■ **MATERIAL FOR THIS EXERCISE**
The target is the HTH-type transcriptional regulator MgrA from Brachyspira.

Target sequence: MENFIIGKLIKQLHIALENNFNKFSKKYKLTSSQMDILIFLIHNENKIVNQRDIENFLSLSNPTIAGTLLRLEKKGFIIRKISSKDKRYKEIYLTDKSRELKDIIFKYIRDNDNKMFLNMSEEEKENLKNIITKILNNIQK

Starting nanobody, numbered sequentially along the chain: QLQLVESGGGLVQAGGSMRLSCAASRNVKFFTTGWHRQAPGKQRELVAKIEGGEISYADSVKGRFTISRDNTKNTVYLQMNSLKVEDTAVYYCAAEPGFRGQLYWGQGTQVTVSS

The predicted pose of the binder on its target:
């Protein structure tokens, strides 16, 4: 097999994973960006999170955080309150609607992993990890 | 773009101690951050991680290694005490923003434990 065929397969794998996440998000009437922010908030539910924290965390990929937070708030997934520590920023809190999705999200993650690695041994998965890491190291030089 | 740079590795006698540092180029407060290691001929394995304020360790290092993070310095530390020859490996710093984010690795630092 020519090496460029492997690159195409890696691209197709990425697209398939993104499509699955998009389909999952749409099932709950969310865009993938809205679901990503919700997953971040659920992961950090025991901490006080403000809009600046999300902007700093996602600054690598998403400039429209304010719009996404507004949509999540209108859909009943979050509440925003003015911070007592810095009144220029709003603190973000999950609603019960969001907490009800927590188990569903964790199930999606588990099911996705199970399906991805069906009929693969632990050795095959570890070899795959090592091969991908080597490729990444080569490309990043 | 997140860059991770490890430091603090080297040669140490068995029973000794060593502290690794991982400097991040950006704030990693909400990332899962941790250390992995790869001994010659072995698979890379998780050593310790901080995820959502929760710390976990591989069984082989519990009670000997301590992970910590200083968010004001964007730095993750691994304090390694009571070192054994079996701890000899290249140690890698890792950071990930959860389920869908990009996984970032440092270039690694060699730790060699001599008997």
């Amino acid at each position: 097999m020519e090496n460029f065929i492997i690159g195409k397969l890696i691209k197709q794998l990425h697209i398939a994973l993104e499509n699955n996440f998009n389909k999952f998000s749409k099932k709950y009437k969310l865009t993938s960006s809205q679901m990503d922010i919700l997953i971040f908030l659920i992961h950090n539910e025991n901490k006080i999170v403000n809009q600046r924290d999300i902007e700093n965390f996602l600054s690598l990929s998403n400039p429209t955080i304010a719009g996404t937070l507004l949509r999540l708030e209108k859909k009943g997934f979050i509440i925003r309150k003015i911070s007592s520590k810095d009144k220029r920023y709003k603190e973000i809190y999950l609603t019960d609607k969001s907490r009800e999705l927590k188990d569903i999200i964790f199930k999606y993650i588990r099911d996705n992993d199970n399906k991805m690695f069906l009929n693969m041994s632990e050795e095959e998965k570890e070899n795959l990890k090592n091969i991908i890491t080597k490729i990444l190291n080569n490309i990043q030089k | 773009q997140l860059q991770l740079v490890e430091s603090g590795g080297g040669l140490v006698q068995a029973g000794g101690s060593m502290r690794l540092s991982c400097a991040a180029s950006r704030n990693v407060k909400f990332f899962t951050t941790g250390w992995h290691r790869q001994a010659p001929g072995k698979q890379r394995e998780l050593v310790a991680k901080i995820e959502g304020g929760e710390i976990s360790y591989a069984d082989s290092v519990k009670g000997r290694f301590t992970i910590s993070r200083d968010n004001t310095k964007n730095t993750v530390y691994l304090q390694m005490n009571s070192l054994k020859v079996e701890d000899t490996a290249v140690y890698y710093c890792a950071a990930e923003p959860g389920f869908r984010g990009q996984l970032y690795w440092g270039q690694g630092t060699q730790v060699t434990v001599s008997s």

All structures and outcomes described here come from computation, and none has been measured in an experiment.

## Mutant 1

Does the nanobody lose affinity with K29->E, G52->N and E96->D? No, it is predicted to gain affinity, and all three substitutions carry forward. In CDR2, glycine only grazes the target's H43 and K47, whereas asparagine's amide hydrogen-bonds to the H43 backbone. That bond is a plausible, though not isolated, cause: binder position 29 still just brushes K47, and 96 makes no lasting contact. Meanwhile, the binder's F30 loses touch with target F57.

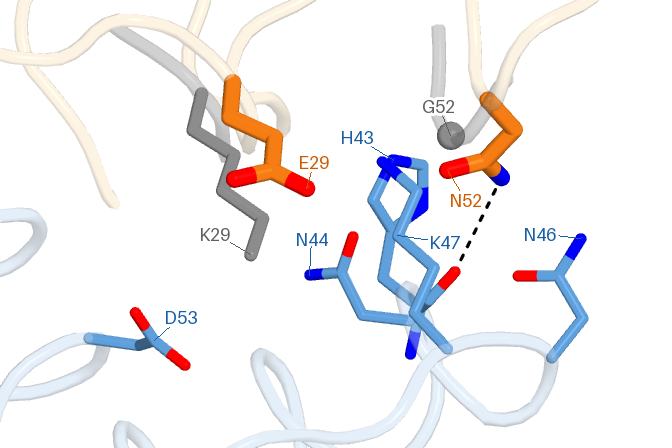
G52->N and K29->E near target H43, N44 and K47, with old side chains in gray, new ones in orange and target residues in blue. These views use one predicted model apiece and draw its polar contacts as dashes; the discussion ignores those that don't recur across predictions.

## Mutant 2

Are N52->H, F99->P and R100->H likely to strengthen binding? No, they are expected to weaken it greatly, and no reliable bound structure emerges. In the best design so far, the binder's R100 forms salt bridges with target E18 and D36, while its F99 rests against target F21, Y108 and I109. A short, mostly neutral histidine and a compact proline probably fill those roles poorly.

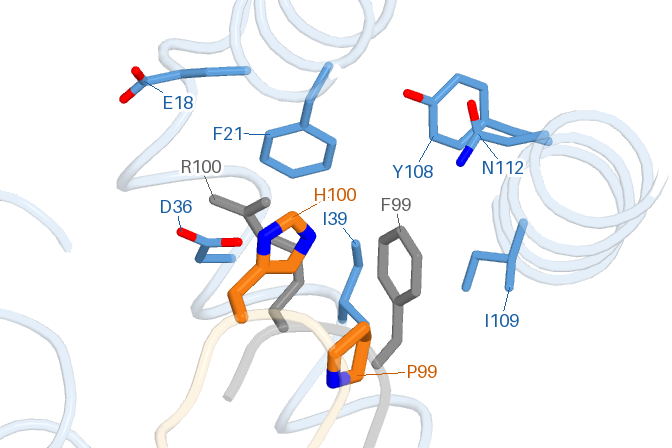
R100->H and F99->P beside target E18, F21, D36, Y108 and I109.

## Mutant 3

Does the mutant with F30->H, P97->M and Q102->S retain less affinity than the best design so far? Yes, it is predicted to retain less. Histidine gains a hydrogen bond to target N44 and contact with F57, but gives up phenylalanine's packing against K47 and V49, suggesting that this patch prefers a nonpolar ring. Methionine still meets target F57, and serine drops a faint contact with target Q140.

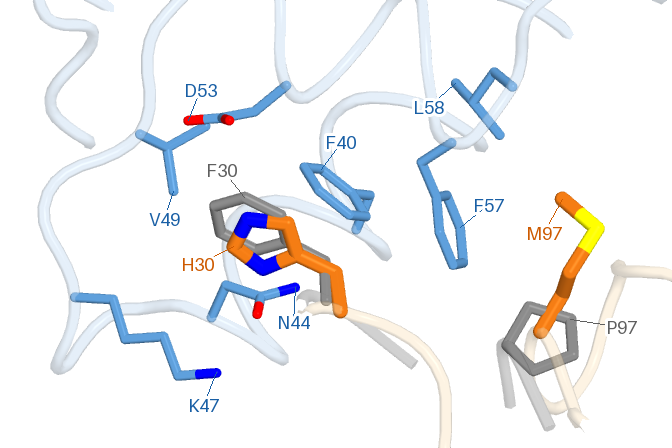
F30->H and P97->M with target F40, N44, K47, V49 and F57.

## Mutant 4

■ **YOUR OBJECTIVE**
Whenever a line above has the word "binder" in it, copy that line.

■ **RESPONSE TO THIS TASK**
The predicted pose of the binder on its target:
Does the nanobody lose affinity with K29->E, G52->N and E96->D? No, it is predicted to gain affinity, and all three substitutions carry forward. In CDR2, glycine only grazes the target's H43 and K47, whereas asparagine's amide hydrogen-bonds to the H43 backbone. That bond is a plausible, though not isolated, cause: binder position 29 still just brushes K47, and 96 makes no lasting contact. Meanwhile, the binder's F30 loses touch with target F57.
Are N52->H, F99->P and R100->H likely to strengthen binding? No, they are expected to weaken it greatly, and no reliable bound structure emerges. In the best design so far, the binder's R100 forms salt bridges with target E18 and D36, while its F99 rests against target F21, Y108 and I109. A short, mostly neutral histidine and a compact proline probably fill those roles poorly.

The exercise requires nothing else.